[TASK DESCRIPTION] Below are some entries. Copy each line that holds the string "pose".

[Items from a data source]
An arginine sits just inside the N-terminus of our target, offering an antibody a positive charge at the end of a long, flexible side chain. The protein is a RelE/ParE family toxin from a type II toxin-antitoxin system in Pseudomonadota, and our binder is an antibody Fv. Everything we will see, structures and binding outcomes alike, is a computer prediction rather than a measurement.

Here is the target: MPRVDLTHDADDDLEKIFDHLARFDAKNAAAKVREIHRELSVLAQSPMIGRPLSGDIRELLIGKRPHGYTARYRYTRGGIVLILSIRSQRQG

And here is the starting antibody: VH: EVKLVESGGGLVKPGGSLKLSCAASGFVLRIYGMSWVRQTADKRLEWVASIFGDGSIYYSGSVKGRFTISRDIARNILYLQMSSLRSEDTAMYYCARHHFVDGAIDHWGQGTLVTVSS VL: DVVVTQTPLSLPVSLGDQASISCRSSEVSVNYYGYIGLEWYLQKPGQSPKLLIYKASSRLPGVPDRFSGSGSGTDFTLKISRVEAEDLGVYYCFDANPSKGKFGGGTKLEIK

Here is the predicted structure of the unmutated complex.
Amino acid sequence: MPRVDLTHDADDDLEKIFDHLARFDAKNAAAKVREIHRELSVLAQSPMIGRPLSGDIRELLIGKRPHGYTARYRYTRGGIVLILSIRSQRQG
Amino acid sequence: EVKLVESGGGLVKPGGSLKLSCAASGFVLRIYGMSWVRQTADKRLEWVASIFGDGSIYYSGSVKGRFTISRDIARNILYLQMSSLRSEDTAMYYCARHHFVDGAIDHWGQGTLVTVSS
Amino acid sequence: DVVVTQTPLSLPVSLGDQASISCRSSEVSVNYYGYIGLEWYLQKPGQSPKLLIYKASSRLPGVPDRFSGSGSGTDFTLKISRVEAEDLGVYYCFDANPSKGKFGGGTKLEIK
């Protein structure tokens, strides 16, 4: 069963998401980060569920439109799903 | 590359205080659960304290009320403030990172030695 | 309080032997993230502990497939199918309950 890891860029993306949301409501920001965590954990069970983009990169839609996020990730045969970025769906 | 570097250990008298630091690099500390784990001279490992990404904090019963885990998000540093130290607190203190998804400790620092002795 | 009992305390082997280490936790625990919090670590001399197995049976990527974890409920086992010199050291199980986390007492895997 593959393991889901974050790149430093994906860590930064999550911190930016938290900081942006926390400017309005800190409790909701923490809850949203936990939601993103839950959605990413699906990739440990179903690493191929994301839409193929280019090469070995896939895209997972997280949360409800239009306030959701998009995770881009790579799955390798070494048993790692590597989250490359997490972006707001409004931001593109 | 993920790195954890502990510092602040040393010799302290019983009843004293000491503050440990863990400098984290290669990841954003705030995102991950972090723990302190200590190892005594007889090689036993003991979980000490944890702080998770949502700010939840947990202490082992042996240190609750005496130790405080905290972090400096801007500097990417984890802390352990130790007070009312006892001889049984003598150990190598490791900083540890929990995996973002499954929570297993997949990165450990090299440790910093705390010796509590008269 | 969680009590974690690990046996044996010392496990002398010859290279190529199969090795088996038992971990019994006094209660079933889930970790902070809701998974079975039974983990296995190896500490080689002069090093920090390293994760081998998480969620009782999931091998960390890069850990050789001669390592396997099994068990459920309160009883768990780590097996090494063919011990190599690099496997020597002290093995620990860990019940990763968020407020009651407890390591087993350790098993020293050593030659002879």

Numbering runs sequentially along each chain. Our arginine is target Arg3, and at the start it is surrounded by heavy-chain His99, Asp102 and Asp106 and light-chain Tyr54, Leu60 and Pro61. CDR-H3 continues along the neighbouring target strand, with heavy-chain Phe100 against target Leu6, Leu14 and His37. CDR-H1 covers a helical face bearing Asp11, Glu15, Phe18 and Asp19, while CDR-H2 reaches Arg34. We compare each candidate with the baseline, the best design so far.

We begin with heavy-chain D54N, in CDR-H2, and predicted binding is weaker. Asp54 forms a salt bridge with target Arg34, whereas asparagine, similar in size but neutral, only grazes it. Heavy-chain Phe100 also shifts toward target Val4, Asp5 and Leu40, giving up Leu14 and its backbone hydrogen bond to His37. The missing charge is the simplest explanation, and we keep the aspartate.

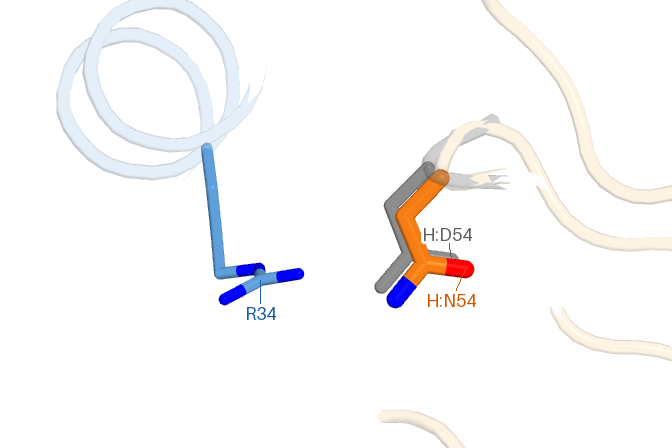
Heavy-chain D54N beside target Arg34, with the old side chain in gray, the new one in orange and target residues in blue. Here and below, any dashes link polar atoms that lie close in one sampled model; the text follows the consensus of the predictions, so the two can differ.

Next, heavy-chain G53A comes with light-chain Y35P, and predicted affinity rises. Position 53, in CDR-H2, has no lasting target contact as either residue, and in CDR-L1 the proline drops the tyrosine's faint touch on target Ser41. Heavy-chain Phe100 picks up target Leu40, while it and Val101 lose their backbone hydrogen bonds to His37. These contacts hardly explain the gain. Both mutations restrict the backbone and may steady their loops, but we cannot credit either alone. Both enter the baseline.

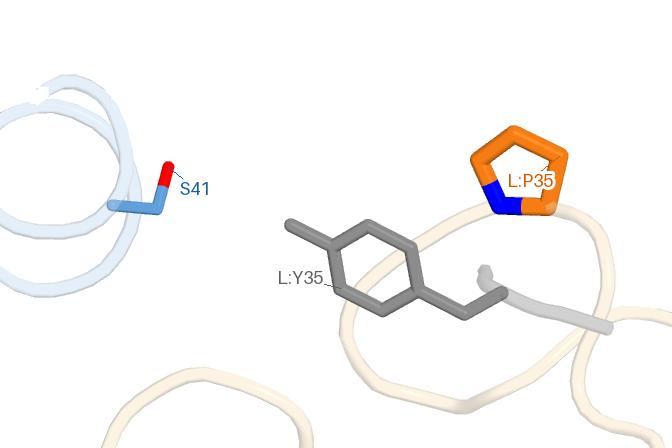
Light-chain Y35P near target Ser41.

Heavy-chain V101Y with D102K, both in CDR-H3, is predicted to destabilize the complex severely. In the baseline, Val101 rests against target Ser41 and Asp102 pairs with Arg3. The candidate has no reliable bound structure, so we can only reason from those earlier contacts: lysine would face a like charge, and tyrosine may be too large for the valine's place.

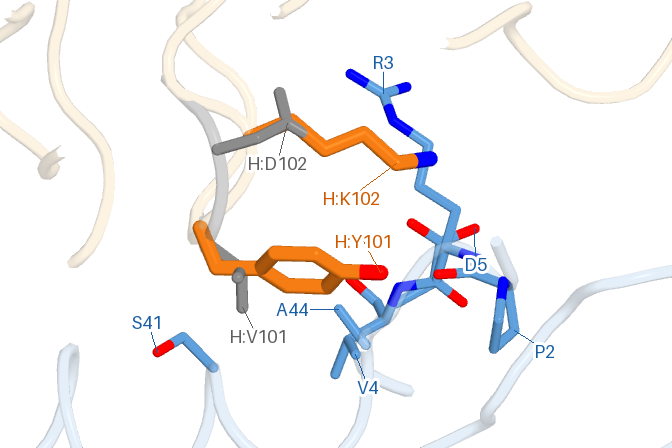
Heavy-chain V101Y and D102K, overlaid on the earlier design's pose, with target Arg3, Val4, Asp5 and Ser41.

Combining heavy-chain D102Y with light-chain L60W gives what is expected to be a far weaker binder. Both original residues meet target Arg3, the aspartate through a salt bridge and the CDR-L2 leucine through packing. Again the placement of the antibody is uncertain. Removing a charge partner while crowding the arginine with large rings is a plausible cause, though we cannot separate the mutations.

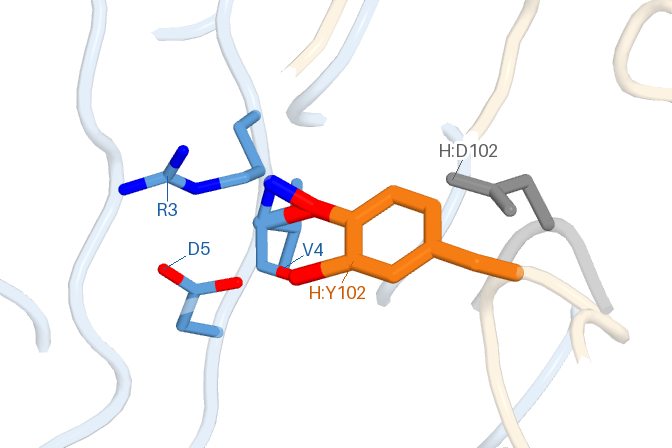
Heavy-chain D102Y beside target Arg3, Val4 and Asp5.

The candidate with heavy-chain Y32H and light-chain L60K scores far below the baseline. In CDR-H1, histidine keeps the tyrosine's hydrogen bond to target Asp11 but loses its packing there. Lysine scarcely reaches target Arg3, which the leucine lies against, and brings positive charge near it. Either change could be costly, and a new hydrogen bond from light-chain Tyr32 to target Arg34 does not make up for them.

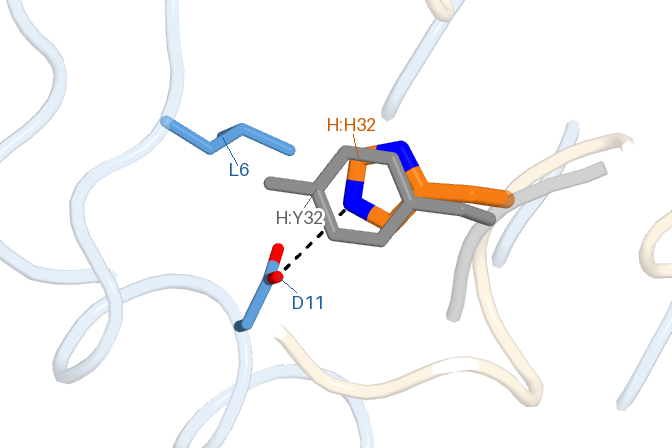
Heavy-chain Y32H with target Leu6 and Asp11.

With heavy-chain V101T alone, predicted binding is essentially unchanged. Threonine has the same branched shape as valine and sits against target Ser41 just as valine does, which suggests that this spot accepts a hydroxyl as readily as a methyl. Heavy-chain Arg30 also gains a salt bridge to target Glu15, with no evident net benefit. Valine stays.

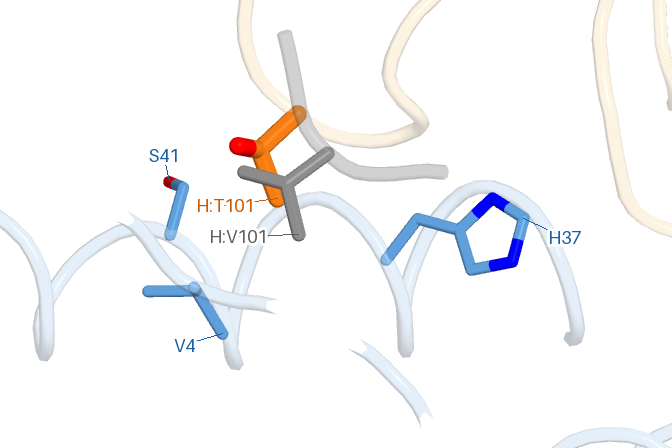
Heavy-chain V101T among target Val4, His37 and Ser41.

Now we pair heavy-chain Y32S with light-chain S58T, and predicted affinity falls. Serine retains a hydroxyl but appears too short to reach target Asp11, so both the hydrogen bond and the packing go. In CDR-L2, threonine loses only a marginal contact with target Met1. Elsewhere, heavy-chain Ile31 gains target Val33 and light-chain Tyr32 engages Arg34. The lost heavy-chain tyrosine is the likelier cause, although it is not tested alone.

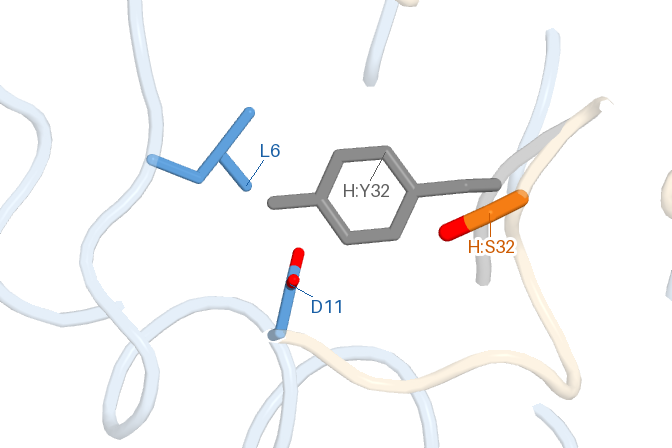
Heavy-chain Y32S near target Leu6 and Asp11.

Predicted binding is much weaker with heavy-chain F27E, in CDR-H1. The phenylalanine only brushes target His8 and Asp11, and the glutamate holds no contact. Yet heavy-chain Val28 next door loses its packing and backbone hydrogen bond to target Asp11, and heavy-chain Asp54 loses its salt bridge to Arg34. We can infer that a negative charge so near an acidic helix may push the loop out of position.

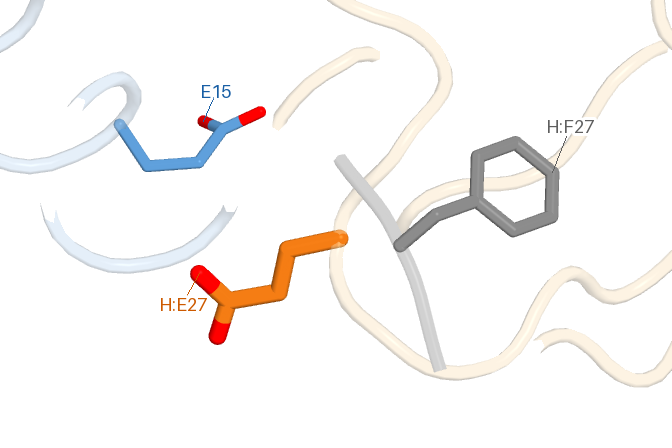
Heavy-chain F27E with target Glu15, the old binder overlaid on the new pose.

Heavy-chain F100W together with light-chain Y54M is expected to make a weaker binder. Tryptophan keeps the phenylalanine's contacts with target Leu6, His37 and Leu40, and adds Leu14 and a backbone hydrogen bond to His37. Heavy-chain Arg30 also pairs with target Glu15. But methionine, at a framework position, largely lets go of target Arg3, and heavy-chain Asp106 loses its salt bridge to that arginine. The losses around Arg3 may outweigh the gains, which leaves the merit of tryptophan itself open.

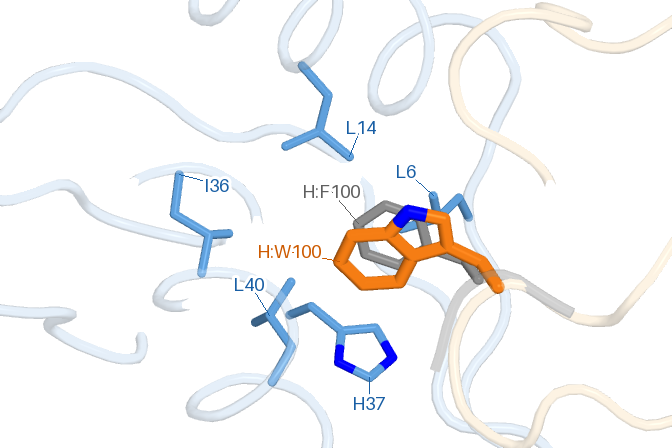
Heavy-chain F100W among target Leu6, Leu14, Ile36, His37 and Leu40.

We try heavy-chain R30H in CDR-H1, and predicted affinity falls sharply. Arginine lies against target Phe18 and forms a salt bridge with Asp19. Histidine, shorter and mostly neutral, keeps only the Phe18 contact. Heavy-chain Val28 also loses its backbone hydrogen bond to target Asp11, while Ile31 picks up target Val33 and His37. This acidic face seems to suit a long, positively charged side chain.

[RESPONSE TO THE TASK]
Heavy-chain V101Y and D102K, overlaid on the earlier design's pose, with target Arg3, Val4, Asp5 and Ser41.
Heavy-chain F27E with target Glu15, the old binder overlaid on the new pose.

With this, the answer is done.